Annick de Souzenelle, à l’inverse de nombre d’exégètes, refuse de replacer le texte dans un contexte historique ou dans une temporalité quelconque.
Voici maintenant ce qu’elle dit du Bereshit. Vous constaterez que nous sommes là en pleine philosophie de l’éveil, à mille lieux des complexités illusoires et inutiles de magistes ou pseudo-kabbalistes.
« La Tradition mystique juive nous rapporte que la Torah est contenue toute entière dans le premier Livre, la Genèse, appelée en hébreu Bereshit, du premier mot qui, poursuit la Tradition, contient à lui seul la totalité de ce Livre ; (…)

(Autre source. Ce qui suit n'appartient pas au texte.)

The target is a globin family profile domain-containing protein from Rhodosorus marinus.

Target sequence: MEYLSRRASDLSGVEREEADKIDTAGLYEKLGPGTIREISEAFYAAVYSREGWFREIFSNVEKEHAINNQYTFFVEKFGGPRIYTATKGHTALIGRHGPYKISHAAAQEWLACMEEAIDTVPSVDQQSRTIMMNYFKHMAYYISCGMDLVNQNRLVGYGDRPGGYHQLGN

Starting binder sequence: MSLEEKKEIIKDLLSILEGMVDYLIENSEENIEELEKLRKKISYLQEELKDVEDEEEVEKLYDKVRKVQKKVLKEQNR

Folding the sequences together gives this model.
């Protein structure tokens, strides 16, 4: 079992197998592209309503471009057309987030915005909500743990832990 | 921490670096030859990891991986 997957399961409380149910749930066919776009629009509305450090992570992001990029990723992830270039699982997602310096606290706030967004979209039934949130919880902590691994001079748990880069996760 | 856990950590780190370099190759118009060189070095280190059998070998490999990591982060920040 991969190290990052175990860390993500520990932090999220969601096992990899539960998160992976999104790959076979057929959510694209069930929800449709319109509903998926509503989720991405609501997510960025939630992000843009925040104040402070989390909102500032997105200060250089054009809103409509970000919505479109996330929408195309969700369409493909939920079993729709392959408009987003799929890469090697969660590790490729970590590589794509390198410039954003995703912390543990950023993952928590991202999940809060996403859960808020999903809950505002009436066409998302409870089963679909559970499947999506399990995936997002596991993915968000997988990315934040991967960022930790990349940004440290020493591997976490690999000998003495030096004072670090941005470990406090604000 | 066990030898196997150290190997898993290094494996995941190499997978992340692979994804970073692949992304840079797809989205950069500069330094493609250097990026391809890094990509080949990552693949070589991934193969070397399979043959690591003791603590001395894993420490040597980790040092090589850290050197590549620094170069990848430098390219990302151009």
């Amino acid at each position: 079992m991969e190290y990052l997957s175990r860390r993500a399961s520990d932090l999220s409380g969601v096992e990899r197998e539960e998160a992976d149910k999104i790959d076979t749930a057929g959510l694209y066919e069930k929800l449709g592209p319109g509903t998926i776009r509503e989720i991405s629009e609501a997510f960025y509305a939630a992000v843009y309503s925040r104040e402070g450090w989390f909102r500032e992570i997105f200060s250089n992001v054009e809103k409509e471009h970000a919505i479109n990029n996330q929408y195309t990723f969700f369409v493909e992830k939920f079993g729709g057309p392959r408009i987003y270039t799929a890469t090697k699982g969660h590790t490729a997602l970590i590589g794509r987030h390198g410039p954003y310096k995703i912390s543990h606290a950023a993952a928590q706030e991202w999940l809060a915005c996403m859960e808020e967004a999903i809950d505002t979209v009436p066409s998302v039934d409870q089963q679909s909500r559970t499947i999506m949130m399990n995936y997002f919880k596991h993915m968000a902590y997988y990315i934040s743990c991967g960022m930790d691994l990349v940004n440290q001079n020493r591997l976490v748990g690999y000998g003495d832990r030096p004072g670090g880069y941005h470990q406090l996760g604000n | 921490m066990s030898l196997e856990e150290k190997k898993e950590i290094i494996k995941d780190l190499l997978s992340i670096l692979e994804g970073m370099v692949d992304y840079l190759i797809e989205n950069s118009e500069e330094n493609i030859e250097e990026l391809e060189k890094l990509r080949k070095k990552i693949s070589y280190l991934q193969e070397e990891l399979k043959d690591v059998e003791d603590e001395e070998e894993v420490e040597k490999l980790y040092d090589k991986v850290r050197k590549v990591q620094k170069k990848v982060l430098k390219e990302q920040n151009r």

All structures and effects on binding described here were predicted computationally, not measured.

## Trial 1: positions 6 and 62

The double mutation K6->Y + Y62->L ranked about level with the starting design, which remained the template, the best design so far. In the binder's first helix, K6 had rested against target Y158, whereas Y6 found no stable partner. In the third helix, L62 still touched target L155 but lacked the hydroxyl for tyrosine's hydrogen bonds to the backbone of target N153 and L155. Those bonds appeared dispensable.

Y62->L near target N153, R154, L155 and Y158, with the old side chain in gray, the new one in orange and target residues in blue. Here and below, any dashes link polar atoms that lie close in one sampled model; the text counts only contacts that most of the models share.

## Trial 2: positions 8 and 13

Tout d’abord, il n’est pas un « commencement », concept qui s’inscrit dans une catégorie historique, celle du temps de l’exil. Or, les deux premiers chapitres de la Genèse, que nous allons parcourir, racontent l’histoire de nos origines, en amont de l’exil et de ses « ténèbres extérieures », c’est-à-dire en un espace et un temps propres à l’intériorité de l’être. Bereshit dit précisément le « principe » de l’être – ce que traduisent le grec et le latin, respectivement par ‘En ‘Arche et In principio.
Ce temps ontologique ne peut être rendu que par un prison. Ce principe m’habite, nous habite tous, dans les profondeurs insondables de notre être. Dans la suite du récit biblique il sera parfois appelé l’ « orient » de l’être, référant à une mystérieuse géographie intérieure ; ou encore le « très antique » dans le temps qui correspond à cette espace intérieur et qui rejoint l’éternité… »

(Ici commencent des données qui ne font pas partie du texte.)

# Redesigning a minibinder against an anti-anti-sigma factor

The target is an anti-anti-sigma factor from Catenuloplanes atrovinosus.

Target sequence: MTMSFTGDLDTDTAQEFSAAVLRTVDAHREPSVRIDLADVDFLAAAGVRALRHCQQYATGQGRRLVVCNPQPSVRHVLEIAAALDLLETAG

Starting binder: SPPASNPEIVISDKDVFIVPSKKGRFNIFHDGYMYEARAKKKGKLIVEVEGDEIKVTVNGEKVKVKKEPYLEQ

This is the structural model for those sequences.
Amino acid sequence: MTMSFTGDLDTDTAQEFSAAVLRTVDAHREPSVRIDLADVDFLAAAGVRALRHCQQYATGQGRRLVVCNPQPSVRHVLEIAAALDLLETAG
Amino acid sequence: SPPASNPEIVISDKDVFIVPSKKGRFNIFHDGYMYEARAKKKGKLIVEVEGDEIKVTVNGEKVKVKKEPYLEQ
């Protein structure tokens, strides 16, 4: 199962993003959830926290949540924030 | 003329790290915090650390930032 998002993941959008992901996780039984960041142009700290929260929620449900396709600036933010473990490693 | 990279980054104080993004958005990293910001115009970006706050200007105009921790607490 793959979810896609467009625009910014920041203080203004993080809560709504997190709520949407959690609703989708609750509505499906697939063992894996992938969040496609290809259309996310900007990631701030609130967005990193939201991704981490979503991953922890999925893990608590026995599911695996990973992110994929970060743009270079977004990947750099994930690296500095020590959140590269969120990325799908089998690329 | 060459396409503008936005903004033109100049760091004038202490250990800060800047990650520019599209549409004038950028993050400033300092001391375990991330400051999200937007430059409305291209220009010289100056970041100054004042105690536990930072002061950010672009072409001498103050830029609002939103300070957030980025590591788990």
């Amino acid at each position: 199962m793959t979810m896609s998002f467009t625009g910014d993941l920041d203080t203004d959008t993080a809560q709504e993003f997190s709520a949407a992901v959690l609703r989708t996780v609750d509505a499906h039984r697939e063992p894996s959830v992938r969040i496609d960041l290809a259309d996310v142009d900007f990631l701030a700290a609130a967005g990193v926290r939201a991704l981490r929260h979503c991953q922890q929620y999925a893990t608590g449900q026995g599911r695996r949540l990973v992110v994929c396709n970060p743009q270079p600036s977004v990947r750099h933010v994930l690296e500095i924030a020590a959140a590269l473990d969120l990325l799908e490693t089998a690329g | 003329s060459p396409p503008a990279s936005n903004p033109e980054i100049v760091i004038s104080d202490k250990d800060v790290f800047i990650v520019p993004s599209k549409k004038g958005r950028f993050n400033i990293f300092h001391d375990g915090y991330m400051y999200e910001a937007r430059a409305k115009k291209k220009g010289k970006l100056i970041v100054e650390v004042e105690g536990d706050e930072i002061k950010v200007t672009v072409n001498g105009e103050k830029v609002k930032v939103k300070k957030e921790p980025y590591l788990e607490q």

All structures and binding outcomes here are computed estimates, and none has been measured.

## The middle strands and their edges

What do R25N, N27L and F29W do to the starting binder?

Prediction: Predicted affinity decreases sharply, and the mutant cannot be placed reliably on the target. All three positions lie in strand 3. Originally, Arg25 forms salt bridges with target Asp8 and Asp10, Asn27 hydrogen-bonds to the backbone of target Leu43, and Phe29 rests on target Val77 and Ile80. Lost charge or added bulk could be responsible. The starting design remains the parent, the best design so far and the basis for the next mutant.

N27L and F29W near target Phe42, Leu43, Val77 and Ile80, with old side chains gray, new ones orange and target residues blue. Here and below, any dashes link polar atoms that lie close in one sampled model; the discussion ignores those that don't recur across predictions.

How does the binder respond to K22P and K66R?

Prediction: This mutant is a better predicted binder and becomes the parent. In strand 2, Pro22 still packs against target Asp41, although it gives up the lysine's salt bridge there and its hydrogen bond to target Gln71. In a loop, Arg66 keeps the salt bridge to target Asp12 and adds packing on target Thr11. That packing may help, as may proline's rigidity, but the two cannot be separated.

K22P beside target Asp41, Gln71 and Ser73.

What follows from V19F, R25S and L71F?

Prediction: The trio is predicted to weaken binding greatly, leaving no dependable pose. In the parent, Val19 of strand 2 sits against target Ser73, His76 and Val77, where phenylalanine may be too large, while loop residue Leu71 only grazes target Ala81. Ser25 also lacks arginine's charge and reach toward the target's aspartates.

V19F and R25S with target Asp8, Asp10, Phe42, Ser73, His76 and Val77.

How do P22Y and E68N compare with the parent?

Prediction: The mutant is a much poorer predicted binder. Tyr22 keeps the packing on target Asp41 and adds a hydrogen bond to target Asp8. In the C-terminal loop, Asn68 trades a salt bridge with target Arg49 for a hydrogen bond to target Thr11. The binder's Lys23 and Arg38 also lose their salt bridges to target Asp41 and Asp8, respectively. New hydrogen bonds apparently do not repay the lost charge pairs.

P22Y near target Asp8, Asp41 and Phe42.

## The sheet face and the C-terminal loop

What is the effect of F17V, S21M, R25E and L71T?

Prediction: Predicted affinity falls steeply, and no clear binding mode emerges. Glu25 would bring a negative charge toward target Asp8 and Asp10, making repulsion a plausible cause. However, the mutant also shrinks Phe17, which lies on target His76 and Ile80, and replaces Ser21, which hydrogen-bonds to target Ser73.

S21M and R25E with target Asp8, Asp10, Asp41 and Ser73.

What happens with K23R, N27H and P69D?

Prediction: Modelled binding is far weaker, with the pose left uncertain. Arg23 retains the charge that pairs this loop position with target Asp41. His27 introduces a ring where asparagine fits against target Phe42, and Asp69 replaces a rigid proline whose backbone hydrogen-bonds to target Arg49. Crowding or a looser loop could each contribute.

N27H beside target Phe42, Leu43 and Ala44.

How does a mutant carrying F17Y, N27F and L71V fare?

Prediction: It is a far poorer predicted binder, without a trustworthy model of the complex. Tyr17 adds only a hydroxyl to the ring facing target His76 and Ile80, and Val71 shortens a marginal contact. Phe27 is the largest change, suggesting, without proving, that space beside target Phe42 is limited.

Quête de l’éternité dans un ici et maintenant constitué par un non-temps, tel est le chemin des lettres sur lequel nous conduit Annick de Souzenelle, le chemin de l’Alliance avec sa nature originelle et ultime.
Certains spécialistes contesteront la validité de telle ou telle proposition ou interprétation. Là n’est pas la question. Il ne s’agit pas de savoir si Annick de Souzenelle dit juste ou dit vrai, le langage ne permet pas le Réel, mais si son propos éveille ou s’il endort. Or, nul doute à ce sujet, Annick de Souzenelle fait bien partie de ces éveilleurs qui sortent l’être humain de sa torpeur pour lui rappeler qui il est.

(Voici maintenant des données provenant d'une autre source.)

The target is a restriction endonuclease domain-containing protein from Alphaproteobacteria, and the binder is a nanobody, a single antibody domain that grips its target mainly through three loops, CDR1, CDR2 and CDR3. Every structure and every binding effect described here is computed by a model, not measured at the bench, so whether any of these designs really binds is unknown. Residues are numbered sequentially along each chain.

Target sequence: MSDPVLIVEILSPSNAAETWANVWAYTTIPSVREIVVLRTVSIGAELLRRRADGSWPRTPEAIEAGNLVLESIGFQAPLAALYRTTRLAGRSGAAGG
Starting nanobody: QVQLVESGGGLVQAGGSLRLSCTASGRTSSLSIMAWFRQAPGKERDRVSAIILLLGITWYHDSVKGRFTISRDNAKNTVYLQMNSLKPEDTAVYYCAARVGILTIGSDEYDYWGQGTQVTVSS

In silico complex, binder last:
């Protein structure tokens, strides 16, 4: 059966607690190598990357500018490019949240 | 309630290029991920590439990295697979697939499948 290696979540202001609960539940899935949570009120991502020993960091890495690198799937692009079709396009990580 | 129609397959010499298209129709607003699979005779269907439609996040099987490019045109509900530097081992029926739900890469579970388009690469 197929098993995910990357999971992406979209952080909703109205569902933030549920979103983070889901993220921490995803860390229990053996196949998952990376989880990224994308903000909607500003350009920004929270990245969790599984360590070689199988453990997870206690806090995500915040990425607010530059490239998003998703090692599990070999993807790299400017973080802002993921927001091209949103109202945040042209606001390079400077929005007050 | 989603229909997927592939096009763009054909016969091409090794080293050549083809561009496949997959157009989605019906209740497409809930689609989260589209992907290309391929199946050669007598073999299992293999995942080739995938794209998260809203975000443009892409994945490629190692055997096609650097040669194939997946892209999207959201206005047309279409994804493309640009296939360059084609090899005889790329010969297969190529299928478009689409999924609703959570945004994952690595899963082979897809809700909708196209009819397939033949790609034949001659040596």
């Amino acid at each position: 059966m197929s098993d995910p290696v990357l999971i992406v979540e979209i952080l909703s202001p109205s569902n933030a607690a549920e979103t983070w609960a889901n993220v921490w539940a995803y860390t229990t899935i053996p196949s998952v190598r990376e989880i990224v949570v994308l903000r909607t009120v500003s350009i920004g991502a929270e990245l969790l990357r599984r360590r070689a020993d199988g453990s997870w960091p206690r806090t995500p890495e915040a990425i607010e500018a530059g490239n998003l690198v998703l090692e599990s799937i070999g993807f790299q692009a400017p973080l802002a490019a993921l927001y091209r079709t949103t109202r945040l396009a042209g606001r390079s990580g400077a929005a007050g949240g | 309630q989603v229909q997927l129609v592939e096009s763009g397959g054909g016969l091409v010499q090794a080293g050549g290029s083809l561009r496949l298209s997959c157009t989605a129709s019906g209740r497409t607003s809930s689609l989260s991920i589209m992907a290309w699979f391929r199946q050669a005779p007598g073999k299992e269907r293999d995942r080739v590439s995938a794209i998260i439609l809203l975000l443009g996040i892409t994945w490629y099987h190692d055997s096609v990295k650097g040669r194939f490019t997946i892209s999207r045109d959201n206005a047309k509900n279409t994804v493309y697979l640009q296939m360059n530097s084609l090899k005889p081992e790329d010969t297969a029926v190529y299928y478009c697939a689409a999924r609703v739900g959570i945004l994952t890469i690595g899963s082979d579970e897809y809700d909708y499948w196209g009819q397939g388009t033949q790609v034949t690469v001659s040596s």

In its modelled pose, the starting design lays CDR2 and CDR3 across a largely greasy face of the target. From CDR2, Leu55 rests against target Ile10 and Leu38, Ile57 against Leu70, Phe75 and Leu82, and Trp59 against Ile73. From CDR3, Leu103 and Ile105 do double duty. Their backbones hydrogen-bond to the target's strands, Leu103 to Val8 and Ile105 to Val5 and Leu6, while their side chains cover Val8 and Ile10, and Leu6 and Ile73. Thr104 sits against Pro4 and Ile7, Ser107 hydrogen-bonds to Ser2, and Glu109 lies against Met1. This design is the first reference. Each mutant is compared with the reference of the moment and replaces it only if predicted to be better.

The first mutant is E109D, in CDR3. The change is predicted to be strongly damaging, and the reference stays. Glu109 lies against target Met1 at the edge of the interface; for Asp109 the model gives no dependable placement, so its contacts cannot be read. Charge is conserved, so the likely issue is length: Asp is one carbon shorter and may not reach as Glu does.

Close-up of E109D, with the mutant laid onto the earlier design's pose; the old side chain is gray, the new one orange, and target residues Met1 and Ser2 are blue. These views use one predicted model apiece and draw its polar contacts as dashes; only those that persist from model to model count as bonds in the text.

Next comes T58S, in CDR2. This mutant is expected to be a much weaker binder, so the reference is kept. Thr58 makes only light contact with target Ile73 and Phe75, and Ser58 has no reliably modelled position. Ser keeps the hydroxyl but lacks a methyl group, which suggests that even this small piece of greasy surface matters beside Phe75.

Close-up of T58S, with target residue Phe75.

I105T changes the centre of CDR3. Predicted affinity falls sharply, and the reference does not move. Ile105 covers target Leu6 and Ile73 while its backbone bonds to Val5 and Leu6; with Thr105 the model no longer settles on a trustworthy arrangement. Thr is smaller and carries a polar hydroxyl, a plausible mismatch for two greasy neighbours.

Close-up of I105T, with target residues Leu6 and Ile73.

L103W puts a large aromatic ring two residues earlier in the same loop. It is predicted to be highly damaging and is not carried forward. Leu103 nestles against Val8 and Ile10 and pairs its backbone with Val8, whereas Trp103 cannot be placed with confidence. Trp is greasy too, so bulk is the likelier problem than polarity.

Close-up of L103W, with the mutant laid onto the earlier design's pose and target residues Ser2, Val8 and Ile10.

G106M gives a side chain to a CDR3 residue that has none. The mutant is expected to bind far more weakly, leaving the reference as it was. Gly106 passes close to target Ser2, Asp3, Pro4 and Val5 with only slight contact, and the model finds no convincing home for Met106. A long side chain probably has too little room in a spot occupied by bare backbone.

En cela Frédéric Lenoir sera d’accord avec nous : « Annick de Souzenelle s’apparente davantage pour moi à un maître spirituel qui éclaire ses disciples à partir de son expérience, qu’à un savant qui tente de fournir une interprétation rationnelle du texte pouvant faire école et rationaliser. »
Ce livre est important pour l’étude dans les loges maçonniques et martinistes mais aussi, en profondeur, pour ceux qui approchent les voies directes.